Your assignment: Among the lines below, take the one holding "Our starting binder", the one holding "In silico complex, binder", and all lines between them. Set them down exactly.

Source material:
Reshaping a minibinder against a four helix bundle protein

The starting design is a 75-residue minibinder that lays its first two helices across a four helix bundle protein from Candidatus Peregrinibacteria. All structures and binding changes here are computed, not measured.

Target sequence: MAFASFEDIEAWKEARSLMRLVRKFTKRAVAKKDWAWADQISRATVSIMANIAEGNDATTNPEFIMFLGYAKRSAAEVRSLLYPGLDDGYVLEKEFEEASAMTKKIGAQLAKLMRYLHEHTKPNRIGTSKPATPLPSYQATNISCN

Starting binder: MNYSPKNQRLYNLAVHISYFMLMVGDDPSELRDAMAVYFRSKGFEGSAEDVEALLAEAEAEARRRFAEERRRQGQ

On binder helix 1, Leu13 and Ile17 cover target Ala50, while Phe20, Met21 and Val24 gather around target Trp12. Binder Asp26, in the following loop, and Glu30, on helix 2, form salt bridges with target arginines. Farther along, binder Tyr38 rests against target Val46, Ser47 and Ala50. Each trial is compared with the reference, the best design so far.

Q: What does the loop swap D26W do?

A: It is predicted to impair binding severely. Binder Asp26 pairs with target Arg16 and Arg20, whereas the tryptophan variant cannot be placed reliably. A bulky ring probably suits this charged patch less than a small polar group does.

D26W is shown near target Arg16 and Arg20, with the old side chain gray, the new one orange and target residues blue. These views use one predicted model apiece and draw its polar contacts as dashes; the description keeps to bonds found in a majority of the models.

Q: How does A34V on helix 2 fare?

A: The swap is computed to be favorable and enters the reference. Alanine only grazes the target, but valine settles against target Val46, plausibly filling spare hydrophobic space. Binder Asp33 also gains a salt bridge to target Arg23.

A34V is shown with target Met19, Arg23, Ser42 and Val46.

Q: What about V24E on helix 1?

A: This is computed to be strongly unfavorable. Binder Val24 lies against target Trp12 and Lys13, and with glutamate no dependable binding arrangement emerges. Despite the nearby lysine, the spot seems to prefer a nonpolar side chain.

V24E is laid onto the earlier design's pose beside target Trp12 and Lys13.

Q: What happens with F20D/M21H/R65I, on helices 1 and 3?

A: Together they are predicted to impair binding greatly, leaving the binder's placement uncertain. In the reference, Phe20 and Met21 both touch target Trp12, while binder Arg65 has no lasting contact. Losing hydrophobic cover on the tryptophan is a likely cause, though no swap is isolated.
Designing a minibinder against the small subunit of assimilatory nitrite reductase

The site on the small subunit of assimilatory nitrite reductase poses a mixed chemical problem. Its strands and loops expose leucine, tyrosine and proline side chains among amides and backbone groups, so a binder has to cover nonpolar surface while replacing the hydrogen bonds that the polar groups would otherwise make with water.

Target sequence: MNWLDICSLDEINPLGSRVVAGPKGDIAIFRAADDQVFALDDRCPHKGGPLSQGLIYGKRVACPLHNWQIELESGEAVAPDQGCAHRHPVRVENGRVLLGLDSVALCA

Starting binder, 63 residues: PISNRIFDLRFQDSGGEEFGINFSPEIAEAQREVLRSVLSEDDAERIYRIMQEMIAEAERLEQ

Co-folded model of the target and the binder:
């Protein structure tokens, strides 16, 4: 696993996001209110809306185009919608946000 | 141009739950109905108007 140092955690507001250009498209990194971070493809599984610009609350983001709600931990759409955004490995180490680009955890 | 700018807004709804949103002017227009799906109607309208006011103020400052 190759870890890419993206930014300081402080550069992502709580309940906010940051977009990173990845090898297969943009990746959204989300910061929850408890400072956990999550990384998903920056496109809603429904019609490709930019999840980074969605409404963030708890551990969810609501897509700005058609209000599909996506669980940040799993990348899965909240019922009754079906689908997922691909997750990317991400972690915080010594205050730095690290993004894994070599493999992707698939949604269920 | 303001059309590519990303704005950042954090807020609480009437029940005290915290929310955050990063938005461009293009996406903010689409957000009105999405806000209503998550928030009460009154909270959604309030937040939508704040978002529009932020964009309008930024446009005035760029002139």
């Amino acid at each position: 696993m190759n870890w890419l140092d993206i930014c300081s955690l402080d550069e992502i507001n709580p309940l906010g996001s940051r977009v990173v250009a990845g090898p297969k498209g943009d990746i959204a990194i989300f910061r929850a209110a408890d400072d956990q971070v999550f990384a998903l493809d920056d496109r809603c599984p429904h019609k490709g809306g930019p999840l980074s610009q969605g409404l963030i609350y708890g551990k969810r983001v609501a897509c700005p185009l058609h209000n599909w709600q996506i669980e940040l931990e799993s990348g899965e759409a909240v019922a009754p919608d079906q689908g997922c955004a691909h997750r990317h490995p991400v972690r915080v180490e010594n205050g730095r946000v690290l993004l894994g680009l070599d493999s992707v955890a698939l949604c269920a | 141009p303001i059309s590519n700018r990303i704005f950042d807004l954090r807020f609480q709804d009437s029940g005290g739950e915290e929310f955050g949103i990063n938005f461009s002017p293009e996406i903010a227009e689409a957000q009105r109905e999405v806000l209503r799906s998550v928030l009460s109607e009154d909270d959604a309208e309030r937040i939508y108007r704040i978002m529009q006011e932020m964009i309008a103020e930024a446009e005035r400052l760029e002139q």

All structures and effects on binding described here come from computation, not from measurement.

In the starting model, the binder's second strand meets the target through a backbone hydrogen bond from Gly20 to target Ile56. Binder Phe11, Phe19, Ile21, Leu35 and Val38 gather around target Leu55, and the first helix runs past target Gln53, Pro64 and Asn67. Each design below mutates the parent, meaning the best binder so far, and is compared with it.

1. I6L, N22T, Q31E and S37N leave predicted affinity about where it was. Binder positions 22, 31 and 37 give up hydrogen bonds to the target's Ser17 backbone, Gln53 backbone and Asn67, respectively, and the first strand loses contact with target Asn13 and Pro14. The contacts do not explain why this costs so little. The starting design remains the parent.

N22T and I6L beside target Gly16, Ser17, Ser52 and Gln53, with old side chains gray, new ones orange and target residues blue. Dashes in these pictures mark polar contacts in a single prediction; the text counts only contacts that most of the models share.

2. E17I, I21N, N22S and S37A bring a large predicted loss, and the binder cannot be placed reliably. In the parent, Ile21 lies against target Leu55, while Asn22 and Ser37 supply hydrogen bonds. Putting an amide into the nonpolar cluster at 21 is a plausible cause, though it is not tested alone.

==

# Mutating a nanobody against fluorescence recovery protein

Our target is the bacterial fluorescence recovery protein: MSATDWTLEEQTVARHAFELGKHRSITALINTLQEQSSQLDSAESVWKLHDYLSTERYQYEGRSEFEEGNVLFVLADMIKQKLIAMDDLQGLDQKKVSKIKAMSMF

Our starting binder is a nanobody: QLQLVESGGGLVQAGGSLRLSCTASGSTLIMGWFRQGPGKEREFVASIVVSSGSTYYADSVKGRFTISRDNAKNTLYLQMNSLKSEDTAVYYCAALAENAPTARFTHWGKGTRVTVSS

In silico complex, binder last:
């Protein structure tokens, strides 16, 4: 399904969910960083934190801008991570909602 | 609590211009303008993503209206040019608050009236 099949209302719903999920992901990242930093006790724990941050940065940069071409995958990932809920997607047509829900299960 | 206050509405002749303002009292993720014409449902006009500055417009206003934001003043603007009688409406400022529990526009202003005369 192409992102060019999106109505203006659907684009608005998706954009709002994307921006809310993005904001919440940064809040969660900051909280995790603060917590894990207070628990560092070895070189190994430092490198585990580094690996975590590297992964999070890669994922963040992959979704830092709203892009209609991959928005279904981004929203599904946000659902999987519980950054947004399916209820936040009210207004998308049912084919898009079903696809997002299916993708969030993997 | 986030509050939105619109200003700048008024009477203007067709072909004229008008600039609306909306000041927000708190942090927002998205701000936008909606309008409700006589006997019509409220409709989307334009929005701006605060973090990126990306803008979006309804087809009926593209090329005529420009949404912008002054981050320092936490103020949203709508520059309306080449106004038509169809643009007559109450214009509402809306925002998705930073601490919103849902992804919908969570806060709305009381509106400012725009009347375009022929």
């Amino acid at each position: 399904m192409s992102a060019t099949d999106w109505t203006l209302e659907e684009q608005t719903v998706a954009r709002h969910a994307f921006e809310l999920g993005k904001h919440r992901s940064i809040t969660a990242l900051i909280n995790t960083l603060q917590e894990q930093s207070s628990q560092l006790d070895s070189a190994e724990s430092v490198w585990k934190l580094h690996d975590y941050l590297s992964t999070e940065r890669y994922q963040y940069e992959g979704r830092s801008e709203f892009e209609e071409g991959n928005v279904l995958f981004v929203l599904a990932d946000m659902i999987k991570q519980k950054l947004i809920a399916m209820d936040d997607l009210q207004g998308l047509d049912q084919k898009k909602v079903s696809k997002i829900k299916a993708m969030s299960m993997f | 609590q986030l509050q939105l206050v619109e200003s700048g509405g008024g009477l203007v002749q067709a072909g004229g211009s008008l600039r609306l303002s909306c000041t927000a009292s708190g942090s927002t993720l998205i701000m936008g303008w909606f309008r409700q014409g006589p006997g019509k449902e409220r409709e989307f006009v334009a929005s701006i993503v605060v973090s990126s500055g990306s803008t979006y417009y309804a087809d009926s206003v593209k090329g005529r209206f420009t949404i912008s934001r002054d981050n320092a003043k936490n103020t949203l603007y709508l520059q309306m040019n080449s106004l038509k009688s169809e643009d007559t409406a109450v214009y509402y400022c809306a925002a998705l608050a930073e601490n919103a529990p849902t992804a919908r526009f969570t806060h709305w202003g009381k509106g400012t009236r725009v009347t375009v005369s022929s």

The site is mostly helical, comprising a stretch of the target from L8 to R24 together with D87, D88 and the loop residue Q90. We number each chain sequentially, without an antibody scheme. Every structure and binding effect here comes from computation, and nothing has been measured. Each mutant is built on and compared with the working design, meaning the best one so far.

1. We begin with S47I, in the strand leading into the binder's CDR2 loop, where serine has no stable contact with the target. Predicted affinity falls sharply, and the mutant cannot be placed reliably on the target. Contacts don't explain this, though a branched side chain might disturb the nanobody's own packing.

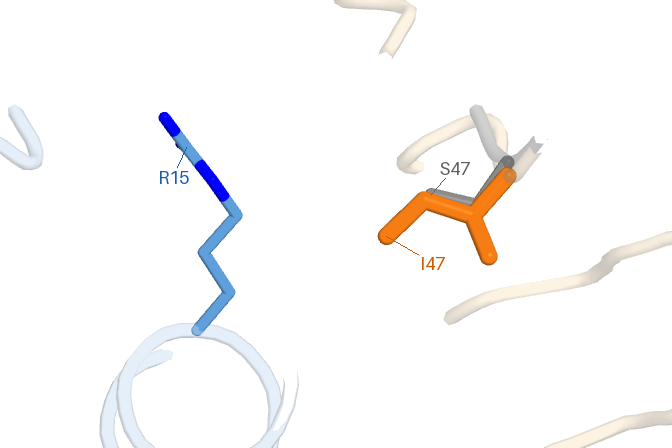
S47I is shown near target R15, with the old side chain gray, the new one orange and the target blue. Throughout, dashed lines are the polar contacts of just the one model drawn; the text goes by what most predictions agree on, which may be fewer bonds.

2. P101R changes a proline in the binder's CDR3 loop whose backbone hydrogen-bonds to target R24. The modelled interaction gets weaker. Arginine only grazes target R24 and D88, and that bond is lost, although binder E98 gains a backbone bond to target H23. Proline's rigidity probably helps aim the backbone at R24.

Response to this task:
Our starting binder is a nanobody: QLQLVESGGGLVQAGGSLRLSCTASGSTLIMGWFRQGPGKEREFVASIVVSSGSTYYADSVKGRFTISRDNAKNTLYLQMNSLKSEDTAVYYCAALAENAPTARFTHWGKGTRVTVSS

In silico complex, binder last:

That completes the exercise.